A mere one hour ferry ride, i cross continents, leaving Europe for Africa. From Tarifa, the southern most tip of Spain, across the strait of Gibraltar, I arrive in Tangier, one of the northern most cities of Africa in the kingdom of Morocco. Upon arrival, much like any port, you wouldn’t want to hang around it for a longer time than necessary. Pestered by touts with all kinds of plots and cons to take your tourist dollar, I rush to get out.

Crossing continents through the Strait of Gibraltar


 Tangier port


     Outside the port, its a totally different world. First thing you see, the white fortified medina walls give you an idea of its historical past. Its strategic military location attracted a lot of colonizing powers of the past.  First settled by the Berbers, a nomadic desert tribe, followed by the arabs, bringing with them Islam which became the major religion of the country.  From there, it has been a battle between Catholic Spain and Islamic Morocco. As a result, with alternating influences between religions, the city formed a look of mixed influences,  built with European fortification and Islamic architecture comparable to the Andalucian region of Spain.

Medina walls


     Once inside the medina, identical white washed buildings, cobbled streets, narrow lanes and dark and dirty alleys all conspire against your initial resistance and unwillingness to accept loss of bearing. Acceptance with getting lost is a key factor in making the most out of this trip. With no street names and indistinguishable alleys, it makes for the most futile attempt to get a map. On finding your riad, an islamic version of a hotel, dragging your luggage on cobbled streets, it seems a poor decision refusing all the porting services back at the port. Luckily, Tangier is never short of its infamous beyond persistent faux guides.
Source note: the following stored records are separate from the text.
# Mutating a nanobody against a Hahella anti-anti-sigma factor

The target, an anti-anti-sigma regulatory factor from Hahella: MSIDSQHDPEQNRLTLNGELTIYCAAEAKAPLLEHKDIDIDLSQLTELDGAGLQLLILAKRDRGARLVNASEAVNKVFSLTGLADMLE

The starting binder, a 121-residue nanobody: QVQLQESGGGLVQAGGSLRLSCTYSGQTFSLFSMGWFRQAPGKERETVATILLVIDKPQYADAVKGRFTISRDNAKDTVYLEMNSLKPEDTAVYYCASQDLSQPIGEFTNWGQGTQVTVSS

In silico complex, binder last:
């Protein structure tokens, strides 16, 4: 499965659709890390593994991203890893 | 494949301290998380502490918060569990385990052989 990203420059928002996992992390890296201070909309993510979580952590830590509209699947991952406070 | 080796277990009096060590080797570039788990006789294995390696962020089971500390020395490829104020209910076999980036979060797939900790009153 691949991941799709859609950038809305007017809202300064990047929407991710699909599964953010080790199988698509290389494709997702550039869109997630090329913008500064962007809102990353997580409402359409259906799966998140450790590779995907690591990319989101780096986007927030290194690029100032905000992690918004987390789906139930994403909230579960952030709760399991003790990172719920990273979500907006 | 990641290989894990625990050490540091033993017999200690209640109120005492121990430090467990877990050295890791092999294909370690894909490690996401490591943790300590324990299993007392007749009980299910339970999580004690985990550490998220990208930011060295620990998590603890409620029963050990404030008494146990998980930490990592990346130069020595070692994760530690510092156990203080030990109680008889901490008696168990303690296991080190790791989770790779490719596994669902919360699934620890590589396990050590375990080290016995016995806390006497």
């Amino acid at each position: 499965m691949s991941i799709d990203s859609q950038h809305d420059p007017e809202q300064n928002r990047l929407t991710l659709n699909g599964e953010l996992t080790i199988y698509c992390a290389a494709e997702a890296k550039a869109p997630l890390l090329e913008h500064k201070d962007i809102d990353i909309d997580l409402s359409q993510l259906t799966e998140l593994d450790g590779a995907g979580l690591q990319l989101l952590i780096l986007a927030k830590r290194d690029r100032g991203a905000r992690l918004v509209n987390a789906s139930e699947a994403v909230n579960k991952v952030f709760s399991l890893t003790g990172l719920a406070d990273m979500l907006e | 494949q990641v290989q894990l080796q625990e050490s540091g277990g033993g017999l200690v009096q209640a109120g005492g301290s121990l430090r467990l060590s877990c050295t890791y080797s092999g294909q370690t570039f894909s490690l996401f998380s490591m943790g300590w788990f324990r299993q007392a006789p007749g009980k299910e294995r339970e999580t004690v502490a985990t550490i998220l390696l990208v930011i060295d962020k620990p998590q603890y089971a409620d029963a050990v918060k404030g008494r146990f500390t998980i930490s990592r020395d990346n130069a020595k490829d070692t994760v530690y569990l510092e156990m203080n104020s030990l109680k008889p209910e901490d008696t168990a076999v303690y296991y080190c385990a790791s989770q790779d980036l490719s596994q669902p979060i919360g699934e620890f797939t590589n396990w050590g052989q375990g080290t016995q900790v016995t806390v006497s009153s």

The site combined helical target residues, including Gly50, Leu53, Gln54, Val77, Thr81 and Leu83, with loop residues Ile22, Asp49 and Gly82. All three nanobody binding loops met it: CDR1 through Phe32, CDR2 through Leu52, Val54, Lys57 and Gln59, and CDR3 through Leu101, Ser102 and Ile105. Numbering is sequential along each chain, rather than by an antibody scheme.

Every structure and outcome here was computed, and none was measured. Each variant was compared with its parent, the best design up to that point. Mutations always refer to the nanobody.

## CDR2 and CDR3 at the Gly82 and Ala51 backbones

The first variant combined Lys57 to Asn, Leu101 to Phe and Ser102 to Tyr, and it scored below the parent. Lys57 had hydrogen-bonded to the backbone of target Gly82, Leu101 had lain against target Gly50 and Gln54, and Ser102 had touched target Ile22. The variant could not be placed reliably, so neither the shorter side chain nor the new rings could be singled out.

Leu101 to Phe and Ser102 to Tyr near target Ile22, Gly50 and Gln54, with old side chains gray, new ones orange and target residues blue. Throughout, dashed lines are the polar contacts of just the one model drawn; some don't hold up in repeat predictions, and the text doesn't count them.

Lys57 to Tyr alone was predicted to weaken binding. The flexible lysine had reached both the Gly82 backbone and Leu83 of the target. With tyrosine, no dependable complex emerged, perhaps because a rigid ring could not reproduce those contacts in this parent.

Bordering on aggressiveness and violence, somehow, they just don’t leave you with an option to refuse.  Eventually, you will understand that ignoring them, or a violent refusal only makes it worse. The best way to refuse an aggressive offer is to stride with confidence, offer a warm smile and a friendly pat on the back.

With the volume of different nationalities of visitors arriving here, Moroccan people have become fluent multi-linguals. Depending onn their location, speaking in Spanish, French, English, Moroccan and Arabic is just expected of them.
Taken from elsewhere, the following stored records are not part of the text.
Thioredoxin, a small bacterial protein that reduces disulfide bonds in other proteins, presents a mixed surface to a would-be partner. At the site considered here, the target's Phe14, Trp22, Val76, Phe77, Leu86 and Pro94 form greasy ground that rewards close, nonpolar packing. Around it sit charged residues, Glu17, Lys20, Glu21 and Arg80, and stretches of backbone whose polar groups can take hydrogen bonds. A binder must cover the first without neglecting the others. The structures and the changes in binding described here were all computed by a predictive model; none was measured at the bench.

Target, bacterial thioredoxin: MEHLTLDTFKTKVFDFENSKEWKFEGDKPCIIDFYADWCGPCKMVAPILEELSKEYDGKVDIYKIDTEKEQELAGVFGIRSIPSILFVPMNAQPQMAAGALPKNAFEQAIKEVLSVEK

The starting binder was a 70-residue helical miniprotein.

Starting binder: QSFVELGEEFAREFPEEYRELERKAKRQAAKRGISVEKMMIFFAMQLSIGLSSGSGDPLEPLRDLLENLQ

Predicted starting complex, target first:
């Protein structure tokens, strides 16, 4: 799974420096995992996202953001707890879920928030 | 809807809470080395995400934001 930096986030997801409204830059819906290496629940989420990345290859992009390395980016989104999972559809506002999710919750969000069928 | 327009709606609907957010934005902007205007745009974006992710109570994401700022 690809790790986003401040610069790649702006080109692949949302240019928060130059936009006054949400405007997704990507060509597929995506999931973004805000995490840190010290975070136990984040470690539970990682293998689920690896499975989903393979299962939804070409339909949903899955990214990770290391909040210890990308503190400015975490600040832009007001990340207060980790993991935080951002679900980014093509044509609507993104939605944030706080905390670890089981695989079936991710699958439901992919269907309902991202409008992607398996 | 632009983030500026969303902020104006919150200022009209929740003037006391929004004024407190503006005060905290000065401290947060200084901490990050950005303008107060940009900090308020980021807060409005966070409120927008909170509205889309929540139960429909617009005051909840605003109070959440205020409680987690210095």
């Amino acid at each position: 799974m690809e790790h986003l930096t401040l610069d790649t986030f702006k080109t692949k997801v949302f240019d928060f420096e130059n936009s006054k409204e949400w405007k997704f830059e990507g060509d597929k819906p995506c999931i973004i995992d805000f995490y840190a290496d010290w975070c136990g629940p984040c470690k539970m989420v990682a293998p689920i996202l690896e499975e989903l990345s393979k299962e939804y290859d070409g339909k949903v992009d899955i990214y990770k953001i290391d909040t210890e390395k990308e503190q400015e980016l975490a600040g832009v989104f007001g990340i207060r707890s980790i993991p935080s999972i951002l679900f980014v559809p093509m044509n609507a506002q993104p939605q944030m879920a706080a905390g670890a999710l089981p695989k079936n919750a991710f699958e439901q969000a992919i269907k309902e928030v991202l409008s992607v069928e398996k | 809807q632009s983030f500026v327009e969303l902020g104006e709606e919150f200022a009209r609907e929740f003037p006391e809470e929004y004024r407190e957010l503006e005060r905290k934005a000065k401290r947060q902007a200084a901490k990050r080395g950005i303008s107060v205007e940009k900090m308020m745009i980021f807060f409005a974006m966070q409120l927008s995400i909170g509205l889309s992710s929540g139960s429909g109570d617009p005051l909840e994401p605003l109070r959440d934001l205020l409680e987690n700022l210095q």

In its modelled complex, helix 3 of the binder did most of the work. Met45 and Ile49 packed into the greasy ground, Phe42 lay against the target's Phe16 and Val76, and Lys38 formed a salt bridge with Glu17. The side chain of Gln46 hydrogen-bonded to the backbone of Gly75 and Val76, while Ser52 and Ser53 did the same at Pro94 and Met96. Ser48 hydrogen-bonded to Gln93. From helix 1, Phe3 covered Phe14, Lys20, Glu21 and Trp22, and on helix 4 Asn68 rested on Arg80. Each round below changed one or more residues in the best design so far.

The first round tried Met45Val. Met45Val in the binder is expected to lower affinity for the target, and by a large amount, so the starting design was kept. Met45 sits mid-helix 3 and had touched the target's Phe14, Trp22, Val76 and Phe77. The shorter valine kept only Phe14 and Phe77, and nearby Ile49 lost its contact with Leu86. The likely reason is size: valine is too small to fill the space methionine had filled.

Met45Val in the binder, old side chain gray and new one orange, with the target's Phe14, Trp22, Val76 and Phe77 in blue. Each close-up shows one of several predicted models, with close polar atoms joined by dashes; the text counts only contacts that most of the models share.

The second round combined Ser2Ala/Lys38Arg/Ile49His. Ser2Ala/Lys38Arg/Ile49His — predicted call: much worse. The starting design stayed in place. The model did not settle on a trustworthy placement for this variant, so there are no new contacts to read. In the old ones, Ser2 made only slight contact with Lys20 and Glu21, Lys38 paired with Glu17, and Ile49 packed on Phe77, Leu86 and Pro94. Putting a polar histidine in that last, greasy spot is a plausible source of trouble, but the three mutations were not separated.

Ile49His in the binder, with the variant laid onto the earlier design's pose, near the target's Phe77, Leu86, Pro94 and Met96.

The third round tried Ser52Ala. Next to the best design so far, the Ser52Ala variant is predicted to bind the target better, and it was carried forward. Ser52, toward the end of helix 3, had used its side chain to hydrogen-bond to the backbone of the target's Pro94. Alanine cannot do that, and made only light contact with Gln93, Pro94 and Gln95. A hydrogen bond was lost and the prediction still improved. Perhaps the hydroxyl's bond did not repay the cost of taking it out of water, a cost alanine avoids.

Getting casual with a Moroccan


     Arriving on your riad, your senses are assaulted with infinitely colorful zuelig, a mosaic of tiles geometrically pieced together, and furnitures of different designs perfectly arranged together fulfilling your Arabian Nights dream. Meanwhile, the smell of aromatic burning argan oil, a sound of flowing fountain from the bright internal courtyard, and a welcome drink of sweet mint green tea, attacks  culture shocked visitors. From the roof deck, or the terrasse , you can hear the distant sound of waves crashing into the outer sea wall as you watch moroccan life through wide open windows, while on street level, determined kids play football on narrow lanes pestering passers-by.
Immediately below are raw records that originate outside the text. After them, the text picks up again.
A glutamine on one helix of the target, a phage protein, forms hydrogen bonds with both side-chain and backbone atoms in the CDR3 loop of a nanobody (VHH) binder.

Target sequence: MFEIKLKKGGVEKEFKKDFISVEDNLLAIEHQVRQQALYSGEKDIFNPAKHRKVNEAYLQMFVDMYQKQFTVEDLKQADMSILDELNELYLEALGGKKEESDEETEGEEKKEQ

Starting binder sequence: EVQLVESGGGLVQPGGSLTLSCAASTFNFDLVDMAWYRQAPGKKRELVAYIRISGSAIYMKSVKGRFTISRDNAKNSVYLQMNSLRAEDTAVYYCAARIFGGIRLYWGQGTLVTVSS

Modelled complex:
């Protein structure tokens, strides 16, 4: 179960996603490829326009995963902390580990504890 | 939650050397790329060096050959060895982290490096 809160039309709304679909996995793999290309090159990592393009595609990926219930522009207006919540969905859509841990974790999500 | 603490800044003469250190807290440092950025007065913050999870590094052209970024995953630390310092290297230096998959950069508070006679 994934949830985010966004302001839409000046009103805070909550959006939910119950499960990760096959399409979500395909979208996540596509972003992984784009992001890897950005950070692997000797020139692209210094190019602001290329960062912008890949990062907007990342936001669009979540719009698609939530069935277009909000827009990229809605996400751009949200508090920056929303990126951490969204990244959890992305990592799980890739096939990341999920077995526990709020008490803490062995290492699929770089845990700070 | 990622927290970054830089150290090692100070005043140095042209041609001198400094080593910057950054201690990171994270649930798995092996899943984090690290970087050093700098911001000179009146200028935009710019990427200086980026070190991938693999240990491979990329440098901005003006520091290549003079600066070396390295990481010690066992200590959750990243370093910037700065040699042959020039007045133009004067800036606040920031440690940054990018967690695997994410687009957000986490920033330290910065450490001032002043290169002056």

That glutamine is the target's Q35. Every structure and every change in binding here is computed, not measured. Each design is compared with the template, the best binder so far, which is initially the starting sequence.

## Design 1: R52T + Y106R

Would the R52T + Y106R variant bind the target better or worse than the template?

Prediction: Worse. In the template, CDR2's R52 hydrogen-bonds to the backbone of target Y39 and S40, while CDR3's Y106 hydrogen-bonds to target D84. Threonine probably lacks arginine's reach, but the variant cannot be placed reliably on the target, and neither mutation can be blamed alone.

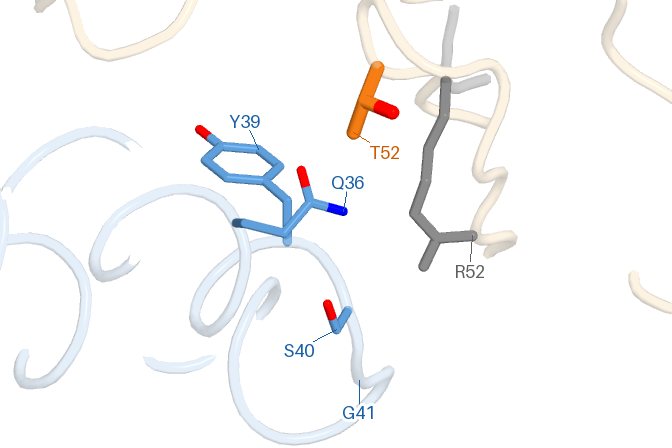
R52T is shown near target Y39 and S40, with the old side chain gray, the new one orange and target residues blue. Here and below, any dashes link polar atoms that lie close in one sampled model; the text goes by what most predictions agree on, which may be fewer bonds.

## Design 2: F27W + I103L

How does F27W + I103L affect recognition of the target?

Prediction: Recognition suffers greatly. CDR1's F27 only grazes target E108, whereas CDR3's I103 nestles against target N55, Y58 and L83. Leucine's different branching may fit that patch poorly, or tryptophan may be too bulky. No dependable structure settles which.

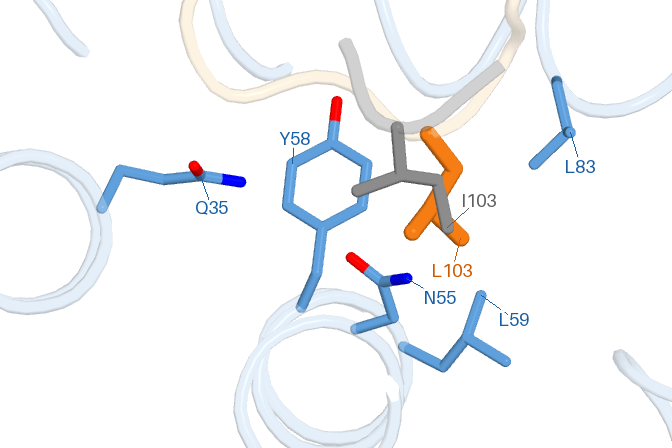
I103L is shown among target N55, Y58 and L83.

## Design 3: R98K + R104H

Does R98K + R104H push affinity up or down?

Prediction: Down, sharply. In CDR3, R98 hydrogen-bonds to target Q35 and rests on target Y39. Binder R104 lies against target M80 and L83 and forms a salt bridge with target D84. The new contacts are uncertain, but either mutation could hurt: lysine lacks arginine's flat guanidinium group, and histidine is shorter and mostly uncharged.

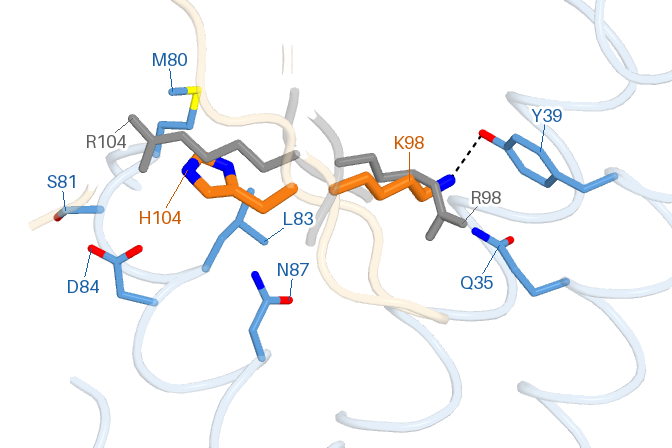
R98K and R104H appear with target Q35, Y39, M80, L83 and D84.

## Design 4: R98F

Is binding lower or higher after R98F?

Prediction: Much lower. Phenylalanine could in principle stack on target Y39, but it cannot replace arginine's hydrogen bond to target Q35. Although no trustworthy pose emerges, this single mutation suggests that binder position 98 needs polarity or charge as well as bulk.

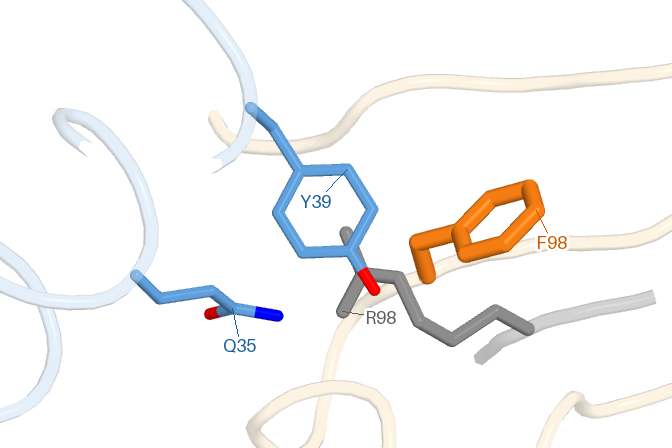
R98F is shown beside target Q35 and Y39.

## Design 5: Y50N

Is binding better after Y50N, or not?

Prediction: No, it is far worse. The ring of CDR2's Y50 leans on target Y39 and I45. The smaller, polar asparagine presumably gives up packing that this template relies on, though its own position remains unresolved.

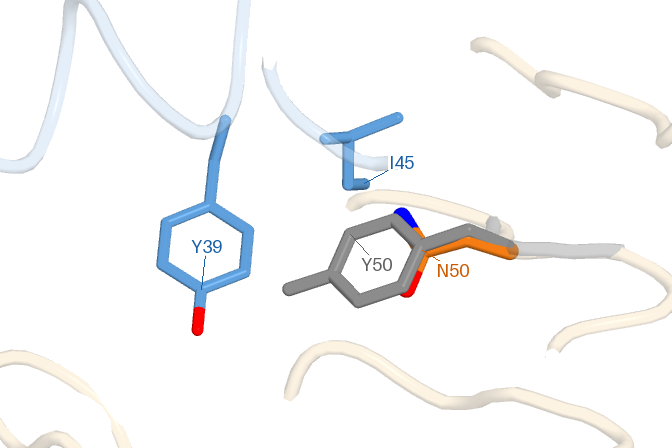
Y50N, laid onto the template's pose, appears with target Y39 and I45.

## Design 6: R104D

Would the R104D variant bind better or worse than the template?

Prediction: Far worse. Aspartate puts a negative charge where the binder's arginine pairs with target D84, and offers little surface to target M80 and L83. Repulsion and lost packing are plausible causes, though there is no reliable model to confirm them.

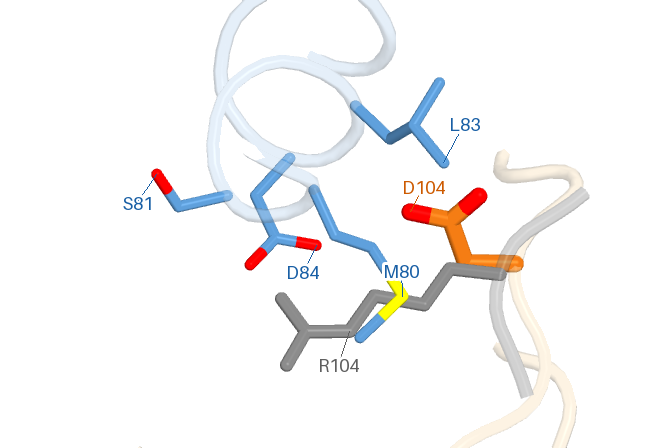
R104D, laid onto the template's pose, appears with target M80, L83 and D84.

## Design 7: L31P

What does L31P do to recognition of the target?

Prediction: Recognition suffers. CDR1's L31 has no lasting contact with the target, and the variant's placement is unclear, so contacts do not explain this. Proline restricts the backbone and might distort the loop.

Riad interiors assault the senses


Arabian Nights dream


Tangier from our Terrasse


Street level


     Later In the early 20th century, the French arrived. When Tangier was split by the French, Britain and Spain, it became an international zone or better known as, the inter-zone. Attracting all sorts of people, during that period, it became a center of misbehavior, espionage and political plots. Spies, drugs, more drugs, attracting artists, writers, rockstars, and even a refuge for escaped convicts. These elements amalgamated into one of the most hedonistic parties of their time. In the Petit Soco, meaning little square, it was the city’s place to be. Drug deals, destabilization plots for foreign governments, invitations for debauchery,  it all happened under the limelight of the legendary cafes that surrounded it. In those cafes, mobbed by all sorts of miscreants, it had the air of “anything goes!”

This table has seen those days


Legendary Cafe Tingis along Petit Soco


Majoon, look it up


     Walk around now and if you can look past the obvious dirt and your fears, you will find a city that’s got beautiful buildings kept in photogenic state of disrepair. When the French left and Morocco was granted independence, funding got cut and and like all good things, the party ended. Relics of the past involve everything French, like cinemas, the language, the and big round-abouts. What then of those foreigners  who gave this city such almost notorious character? Most of them left and moved to other party scenes, but there are a some who, either from having nothing to come back to, or simply anchored themselves to deep, decided to stay and make a home out of Tangier. If you’re lucky, listen to their treasured stories as you try to bring the party back to life in your imagination. It can be charming to some, a horror for others, but its always misfortunes and misbehavior that make for the best stories.

 Walking around the medinaImage

Listened to stories of a foreigner who stayed after the party ended


     Overall, Tangier is now a Moroccan city but definitely with a different character from the rest of country, making for a perfect gateway to a country of vast landscapes and diverse scenery.